BEGIN

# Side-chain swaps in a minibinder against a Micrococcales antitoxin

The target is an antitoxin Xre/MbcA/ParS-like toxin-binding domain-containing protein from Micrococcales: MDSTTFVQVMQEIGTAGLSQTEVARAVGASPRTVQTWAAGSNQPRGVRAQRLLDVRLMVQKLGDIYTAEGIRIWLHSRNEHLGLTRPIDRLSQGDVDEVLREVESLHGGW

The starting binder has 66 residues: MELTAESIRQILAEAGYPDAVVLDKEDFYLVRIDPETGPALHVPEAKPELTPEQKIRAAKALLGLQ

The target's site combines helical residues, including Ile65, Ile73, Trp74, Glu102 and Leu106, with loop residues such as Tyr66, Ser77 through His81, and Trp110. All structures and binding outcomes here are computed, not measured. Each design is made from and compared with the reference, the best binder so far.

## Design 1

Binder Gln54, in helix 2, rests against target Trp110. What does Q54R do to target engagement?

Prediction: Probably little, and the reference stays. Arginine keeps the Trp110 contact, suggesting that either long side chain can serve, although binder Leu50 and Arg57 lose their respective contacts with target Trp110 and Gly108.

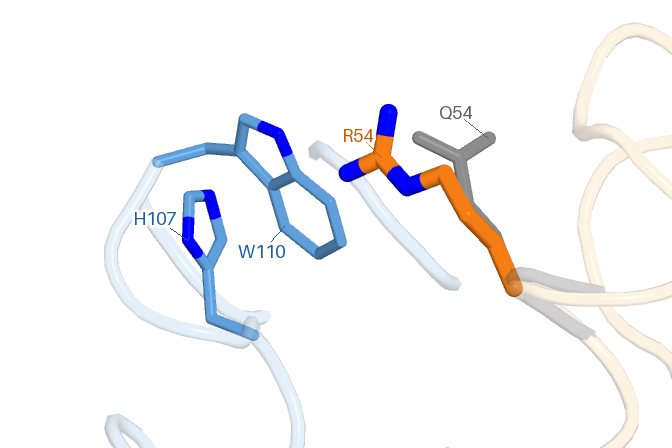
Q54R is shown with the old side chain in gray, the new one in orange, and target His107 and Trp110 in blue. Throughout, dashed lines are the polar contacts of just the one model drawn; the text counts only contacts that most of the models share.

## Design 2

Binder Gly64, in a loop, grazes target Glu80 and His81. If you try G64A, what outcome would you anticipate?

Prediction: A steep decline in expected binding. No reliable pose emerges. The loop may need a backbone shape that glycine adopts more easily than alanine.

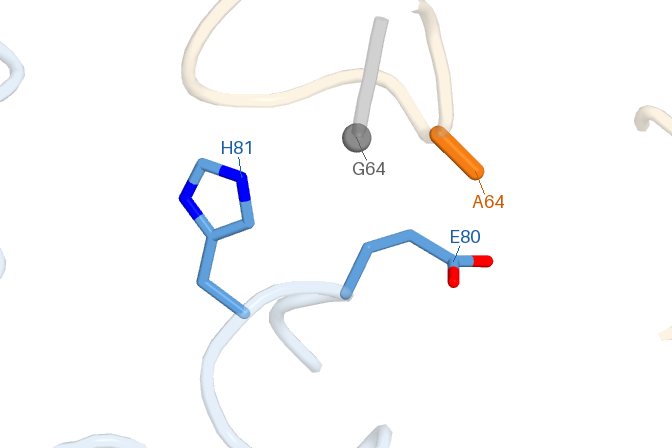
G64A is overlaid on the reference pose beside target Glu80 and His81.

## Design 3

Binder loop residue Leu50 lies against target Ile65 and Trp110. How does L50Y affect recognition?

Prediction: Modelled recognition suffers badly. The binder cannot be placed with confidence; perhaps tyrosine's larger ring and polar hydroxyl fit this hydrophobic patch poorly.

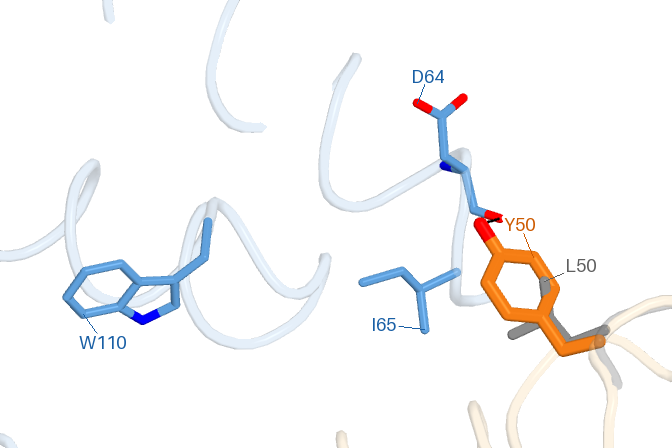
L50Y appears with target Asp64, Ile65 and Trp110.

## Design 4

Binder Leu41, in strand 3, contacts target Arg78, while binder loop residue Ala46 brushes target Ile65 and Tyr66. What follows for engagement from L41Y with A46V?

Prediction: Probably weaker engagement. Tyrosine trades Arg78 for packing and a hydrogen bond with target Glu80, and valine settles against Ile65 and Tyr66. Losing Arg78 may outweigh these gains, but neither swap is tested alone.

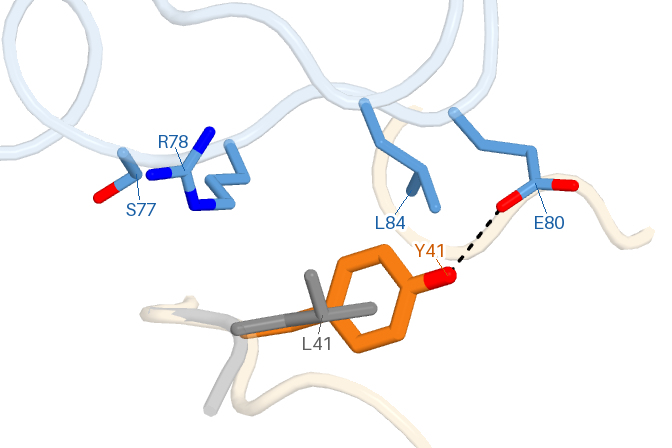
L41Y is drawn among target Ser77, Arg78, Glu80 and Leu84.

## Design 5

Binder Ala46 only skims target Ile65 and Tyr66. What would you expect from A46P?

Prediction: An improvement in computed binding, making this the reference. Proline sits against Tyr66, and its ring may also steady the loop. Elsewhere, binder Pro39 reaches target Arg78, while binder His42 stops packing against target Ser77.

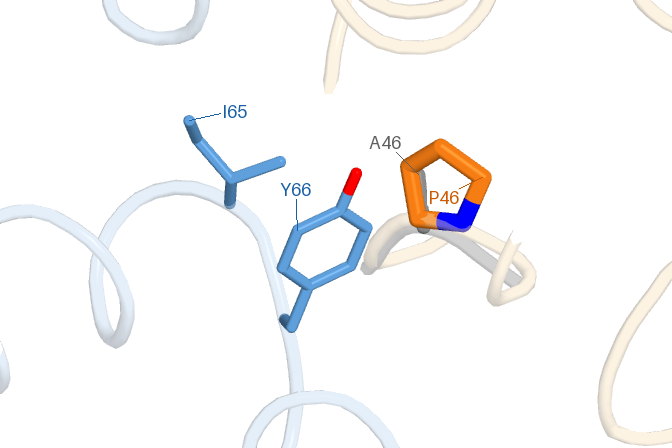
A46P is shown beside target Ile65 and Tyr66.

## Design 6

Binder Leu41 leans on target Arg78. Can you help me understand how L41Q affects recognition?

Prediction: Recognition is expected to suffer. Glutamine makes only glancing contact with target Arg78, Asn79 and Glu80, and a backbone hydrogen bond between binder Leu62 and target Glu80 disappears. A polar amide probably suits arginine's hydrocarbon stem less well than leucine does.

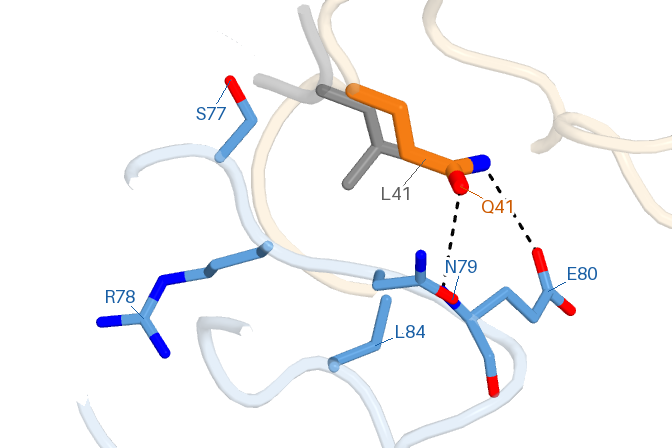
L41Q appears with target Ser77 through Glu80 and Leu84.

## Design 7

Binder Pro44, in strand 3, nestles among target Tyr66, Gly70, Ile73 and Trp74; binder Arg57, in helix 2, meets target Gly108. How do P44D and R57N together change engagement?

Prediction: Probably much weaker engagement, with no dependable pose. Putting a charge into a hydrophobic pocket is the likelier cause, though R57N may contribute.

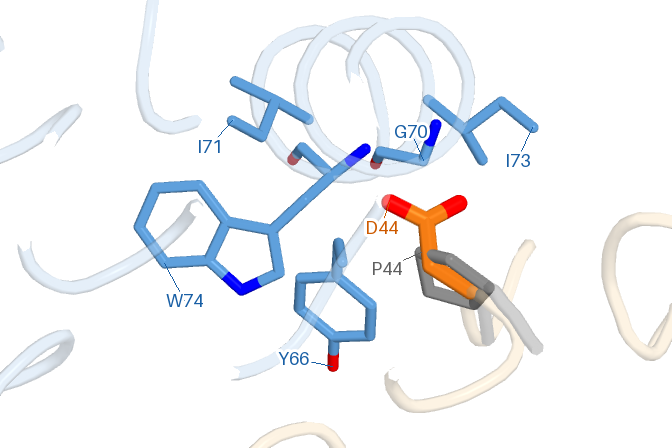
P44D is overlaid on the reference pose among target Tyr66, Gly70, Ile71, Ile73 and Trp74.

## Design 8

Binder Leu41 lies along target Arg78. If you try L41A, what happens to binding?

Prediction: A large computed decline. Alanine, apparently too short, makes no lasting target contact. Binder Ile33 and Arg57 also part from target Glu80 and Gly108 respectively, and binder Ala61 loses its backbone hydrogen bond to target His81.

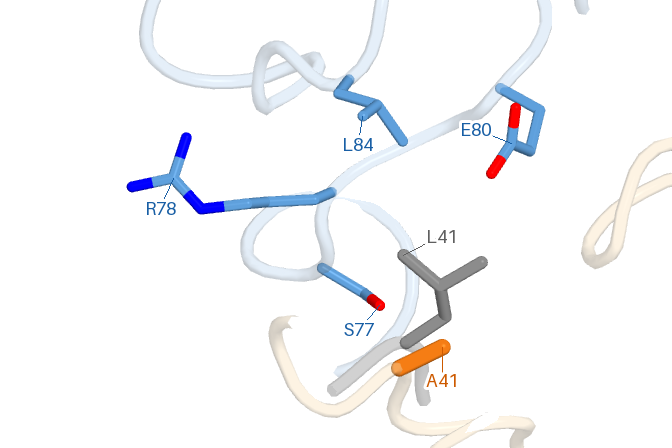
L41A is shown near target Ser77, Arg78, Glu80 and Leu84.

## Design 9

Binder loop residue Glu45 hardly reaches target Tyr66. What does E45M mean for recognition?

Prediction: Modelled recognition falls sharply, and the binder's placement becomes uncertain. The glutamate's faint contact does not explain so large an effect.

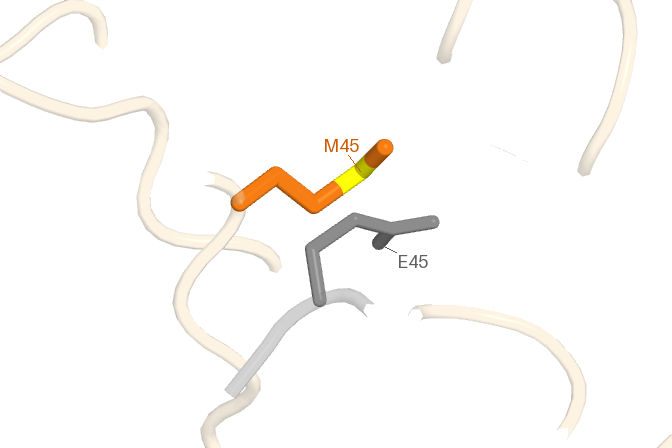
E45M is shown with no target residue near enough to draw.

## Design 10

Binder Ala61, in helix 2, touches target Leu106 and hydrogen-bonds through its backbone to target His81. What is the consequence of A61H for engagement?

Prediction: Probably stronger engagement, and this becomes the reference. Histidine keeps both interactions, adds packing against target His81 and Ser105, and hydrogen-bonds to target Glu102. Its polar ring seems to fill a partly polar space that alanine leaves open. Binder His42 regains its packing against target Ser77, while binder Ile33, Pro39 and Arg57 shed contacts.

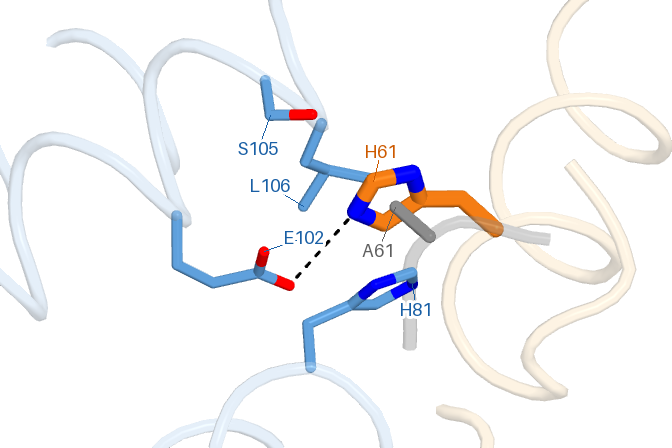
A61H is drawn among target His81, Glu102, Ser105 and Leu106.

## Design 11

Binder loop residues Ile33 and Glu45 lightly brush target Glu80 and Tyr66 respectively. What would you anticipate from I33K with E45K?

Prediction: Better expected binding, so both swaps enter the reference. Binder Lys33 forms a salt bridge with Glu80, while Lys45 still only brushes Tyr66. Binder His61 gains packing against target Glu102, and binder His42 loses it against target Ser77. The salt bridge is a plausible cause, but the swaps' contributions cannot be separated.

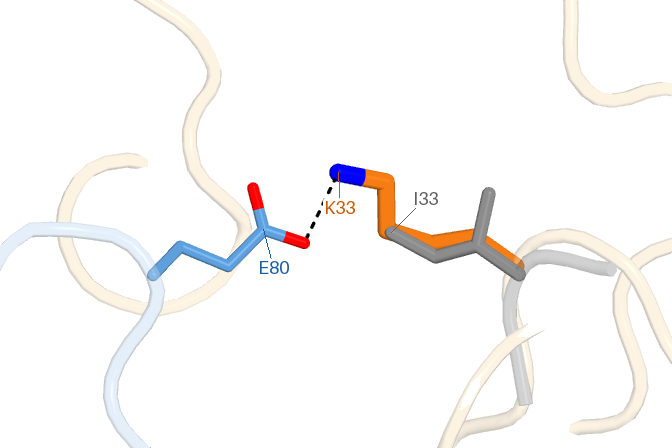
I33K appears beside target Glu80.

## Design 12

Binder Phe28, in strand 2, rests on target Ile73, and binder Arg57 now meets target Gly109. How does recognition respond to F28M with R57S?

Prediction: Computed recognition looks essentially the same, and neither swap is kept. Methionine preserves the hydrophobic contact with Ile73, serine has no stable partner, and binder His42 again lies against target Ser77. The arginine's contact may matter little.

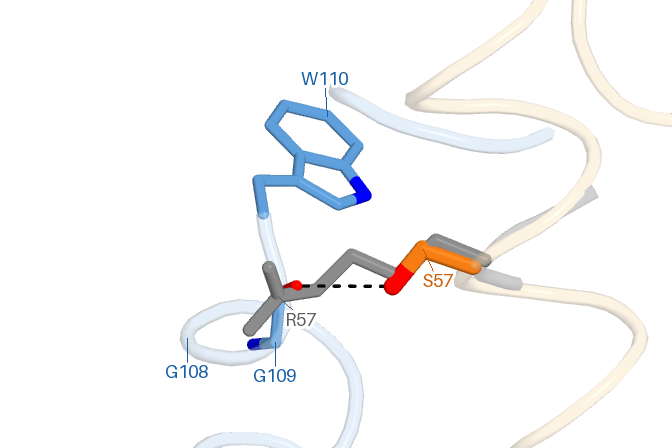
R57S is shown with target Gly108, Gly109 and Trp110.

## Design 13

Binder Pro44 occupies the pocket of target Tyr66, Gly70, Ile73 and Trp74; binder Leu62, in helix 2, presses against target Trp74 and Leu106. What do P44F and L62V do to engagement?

END

** DESCRIPTION OF THE TASK **
Pictures stay out; print everything else in the data exactly.

** SOLUTION TO THIS TASK **
# Side-chain swaps in a minibinder against a Micrococcales antitoxin

The target is an antitoxin Xre/MbcA/ParS-like toxin-binding domain-containing protein from Micrococcales: MDSTTFVQVMQEIGTAGLSQTEVARAVGASPRTVQTWAAGSNQPRGVRAQRLLDVRLMVQKLGDIYTAEGIRIWLHSRNEHLGLTRPIDRLSQGDVDEVLREVESLHGGW

The starting binder has 66 residues: MELTAESIRQILAEAGYPDAVVLDKEDFYLVRIDPETGPALHVPEAKPELTPEQKIRAAKALLGLQ

The target's site combines helical residues, including Ile65, Ile73, Trp74, Glu102 and Leu106, with loop residues such as Tyr66, Ser77 through His81, and Trp110. All structures and binding outcomes here are computed, not measured. Each design is made from and compared with the reference, the best binder so far.

## Design 1

Binder Gln54, in helix 2, rests against target Trp110. What does Q54R do to target engagement?

Prediction: Probably little, and the reference stays. Arginine keeps the Trp110 contact, suggesting that either long side chain can serve, although binder Leu50 and Arg57 lose their respective contacts with target Trp110 and Gly108.

Q54R is shown with the old side chain in gray, the new one in orange, and target His107 and Trp110 in blue. Throughout, dashed lines are the polar contacts of just the one model drawn; the text counts only contacts that most of the models share.

## Design 2

Binder Gly64, in a loop, grazes target Glu80 and His81. If you try G64A, what outcome would you anticipate?

Prediction: A steep decline in expected binding. No reliable pose emerges. The loop may need a backbone shape that glycine adopts more easily than alanine.

G64A is overlaid on the reference pose beside target Glu80 and His81.

## Design 3

Binder loop residue Leu50 lies against target Ile65 and Trp110. How does L50Y affect recognition?

Prediction: Modelled recognition suffers badly. The binder cannot be placed with confidence; perhaps tyrosine's larger ring and polar hydroxyl fit this hydrophobic patch poorly.

L50Y appears with target Asp64, Ile65 and Trp110.

## Design 4

Binder Leu41, in strand 3, contacts target Arg78, while binder loop residue Ala46 brushes target Ile65 and Tyr66. What follows for engagement from L41Y with A46V?

Prediction: Probably weaker engagement. Tyrosine trades Arg78 for packing and a hydrogen bond with target Glu80, and valine settles against Ile65 and Tyr66. Losing Arg78 may outweigh these gains, but neither swap is tested alone.

L41Y is drawn among target Ser77, Arg78, Glu80 and Leu84.

## Design 5

Binder Ala46 only skims target Ile65 and Tyr66. What would you expect from A46P?

Prediction: An improvement in computed binding, making this the reference. Proline sits against Tyr66, and its ring may also steady the loop. Elsewhere, binder Pro39 reaches target Arg78, while binder His42 stops packing against target Ser77.

A46P is shown beside target Ile65 and Tyr66.

## Design 6

Binder Leu41 leans on target Arg78. Can you help me understand how L41Q affects recognition?

Prediction: Recognition is expected to suffer. Glutamine makes only glancing contact with target Arg78, Asn79 and Glu80, and a backbone hydrogen bond between binder Leu62 and target Glu80 disappears. A polar amide probably suits arginine's hydrocarbon stem less well than leucine does.

L41Q appears with target Ser77 through Glu80 and Leu84.

## Design 7

Binder Pro44, in strand 3, nestles among target Tyr66, Gly70, Ile73 and Trp74; binder Arg57, in helix 2, meets target Gly108. How do P44D and R57N together change engagement?

Prediction: Probably much weaker engagement, with no dependable pose. Putting a charge into a hydrophobic pocket is the likelier cause, though R57N may contribute.

P44D is overlaid on the reference pose among target Tyr66, Gly70, Ile71, Ile73 and Trp74.

## Design 8

Binder Leu41 lies along target Arg78. If you try L41A, what happens to binding?

Prediction: A large computed decline. Alanine, apparently too short, makes no lasting target contact. Binder Ile33 and Arg57 also part from target Glu80 and Gly108 respectively, and binder Ala61 loses its backbone hydrogen bond to target His81.

L41A is shown near target Ser77, Arg78, Glu80 and Leu84.

## Design 9

Binder loop residue Glu45 hardly reaches target Tyr66. What does E45M mean for recognition?

Prediction: Modelled recognition falls sharply, and the binder's placement becomes uncertain. The glutamate's faint contact does not explain so large an effect.

E45M is shown with no target residue near enough to draw.

## Design 10

Binder Ala61, in helix 2, touches target Leu106 and hydrogen-bonds through its backbone to target His81. What is the consequence of A61H for engagement?

Prediction: Probably stronger engagement, and this becomes the reference. Histidine keeps both interactions, adds packing against target His81 and Ser105, and hydrogen-bonds to target Glu102. Its polar ring seems to fill a partly polar space that alanine leaves open. Binder His42 regains its packing against target Ser77, while binder Ile33, Pro39 and Arg57 shed contacts.

A61H is drawn among target His81, Glu102, Ser105 and Leu106.

## Design 11

Binder loop residues Ile33 and Glu45 lightly brush target Glu80 and Tyr66 respectively. What would you anticipate from I33K with E45K?

Prediction: Better expected binding, so both swaps enter the reference. Binder Lys33 forms a salt bridge with Glu80, while Lys45 still only brushes Tyr66. Binder His61 gains packing against target Glu102, and binder His42 loses it against target Ser77. The salt bridge is a plausible cause, but the swaps' contributions cannot be separated.

I33K appears beside target Glu80.

## Design 12

Binder Phe28, in strand 2, rests on target Ile73, and binder Arg57 now meets target Gly109. How does recognition respond to F28M with R57S?

Prediction: Computed recognition looks essentially the same, and neither swap is kept. Methionine preserves the hydrophobic contact with Ile73, serine has no stable partner, and binder His42 again lies against target Ser77. The arginine's contact may matter little.

R57S is shown with target Gly108, Gly109 and Trp110.

## Design 13

Binder Pro44 occupies the pocket of target Tyr66, Gly70, Ile73 and Trp74; binder Leu62, in helix 2, presses against target Trp74 and Leu106. What do P44F and L62V do to engagement?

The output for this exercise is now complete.